TASK OBJECTIVE:
The expected output is a copy of every line in the records with the string "residues".

----- RECORDS SUPPLIED -----

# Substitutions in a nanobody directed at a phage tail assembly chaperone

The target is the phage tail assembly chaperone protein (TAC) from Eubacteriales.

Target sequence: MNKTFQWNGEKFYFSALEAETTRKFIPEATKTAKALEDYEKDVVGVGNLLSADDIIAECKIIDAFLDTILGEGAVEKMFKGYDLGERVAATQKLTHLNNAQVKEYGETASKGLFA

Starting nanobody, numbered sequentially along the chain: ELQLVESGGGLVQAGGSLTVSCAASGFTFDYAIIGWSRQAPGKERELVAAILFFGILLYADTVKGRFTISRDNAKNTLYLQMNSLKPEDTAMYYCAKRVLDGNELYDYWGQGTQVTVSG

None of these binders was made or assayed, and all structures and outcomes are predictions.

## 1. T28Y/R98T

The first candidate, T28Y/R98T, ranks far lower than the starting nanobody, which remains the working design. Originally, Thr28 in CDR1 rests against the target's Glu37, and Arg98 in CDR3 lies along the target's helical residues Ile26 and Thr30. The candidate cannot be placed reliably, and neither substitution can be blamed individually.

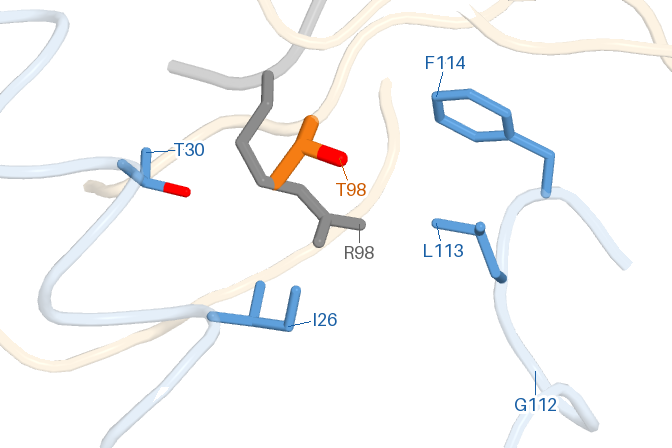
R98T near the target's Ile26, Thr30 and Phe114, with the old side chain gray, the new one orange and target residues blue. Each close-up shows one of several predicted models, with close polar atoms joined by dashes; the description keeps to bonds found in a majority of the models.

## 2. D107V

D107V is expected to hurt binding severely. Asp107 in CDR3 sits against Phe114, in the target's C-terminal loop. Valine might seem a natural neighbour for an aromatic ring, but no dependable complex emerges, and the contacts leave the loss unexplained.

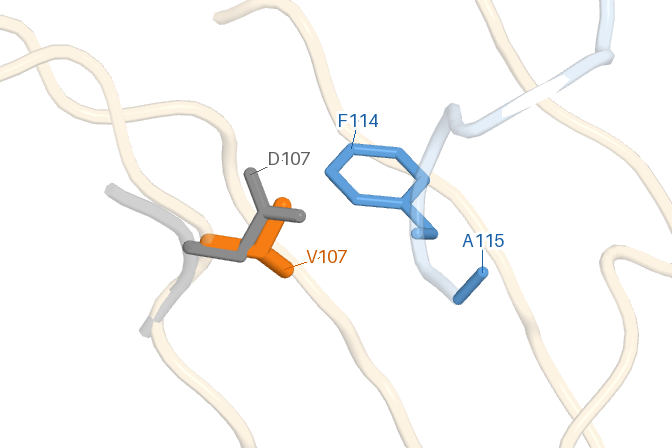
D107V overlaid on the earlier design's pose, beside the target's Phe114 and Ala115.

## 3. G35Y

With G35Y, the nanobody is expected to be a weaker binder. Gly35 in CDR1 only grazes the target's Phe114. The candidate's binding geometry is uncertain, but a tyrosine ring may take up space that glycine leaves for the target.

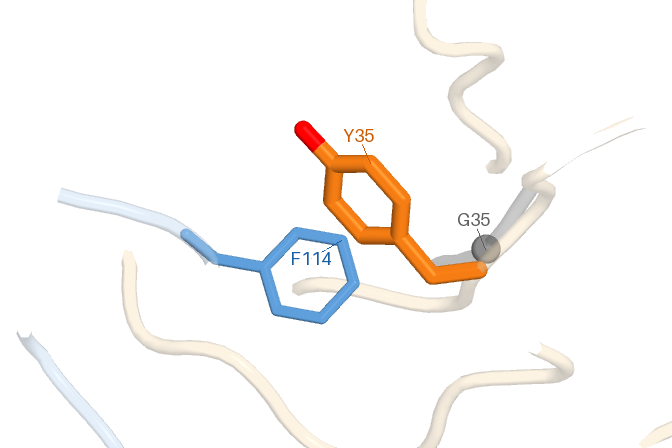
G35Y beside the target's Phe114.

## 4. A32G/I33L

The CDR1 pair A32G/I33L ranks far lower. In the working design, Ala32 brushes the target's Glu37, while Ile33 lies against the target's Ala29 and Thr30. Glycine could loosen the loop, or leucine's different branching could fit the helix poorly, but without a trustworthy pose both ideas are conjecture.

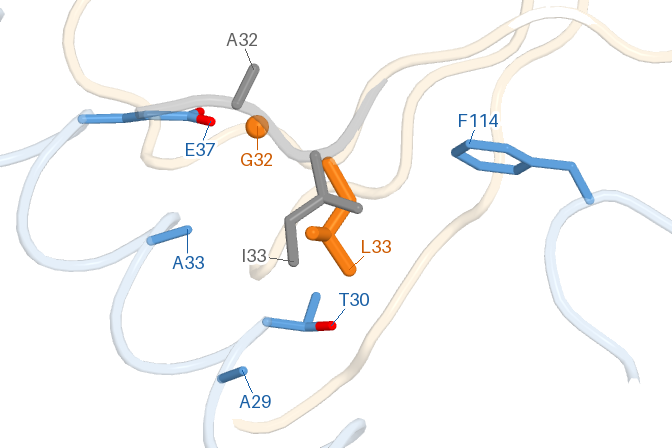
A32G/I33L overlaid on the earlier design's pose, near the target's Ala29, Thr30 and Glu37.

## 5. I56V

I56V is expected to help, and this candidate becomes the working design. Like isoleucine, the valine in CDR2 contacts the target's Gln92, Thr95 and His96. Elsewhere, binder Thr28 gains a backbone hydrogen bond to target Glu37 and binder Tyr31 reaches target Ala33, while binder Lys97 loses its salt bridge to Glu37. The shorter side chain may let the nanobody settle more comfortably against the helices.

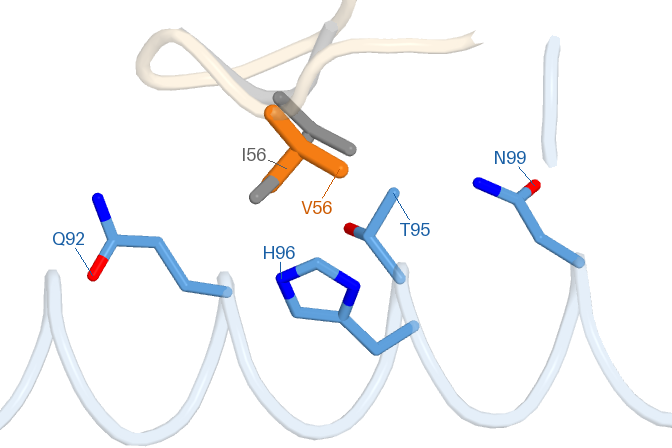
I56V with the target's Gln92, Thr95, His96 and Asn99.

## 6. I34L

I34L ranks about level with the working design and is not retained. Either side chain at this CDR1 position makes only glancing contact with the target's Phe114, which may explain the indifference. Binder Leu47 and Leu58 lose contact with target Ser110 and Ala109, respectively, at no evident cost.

-----

RESULT:
The first candidate, T28Y/R98T, ranks far lower than the starting nanobody, which remains the working design. Originally, Thr28 in CDR1 rests against the target's Glu37, and Arg98 in CDR3 lies along the target's helical residues Ile26 and Thr30. The candidate cannot be placed reliably, and neither substitution can be blamed individually.
R98T near the target's Ile26, Thr30 and Phe114, with the old side chain gray, the new one orange and target residues blue. Each close-up shows one of several predicted models, with close polar atoms joined by dashes; the description keeps to bonds found in a majority of the models.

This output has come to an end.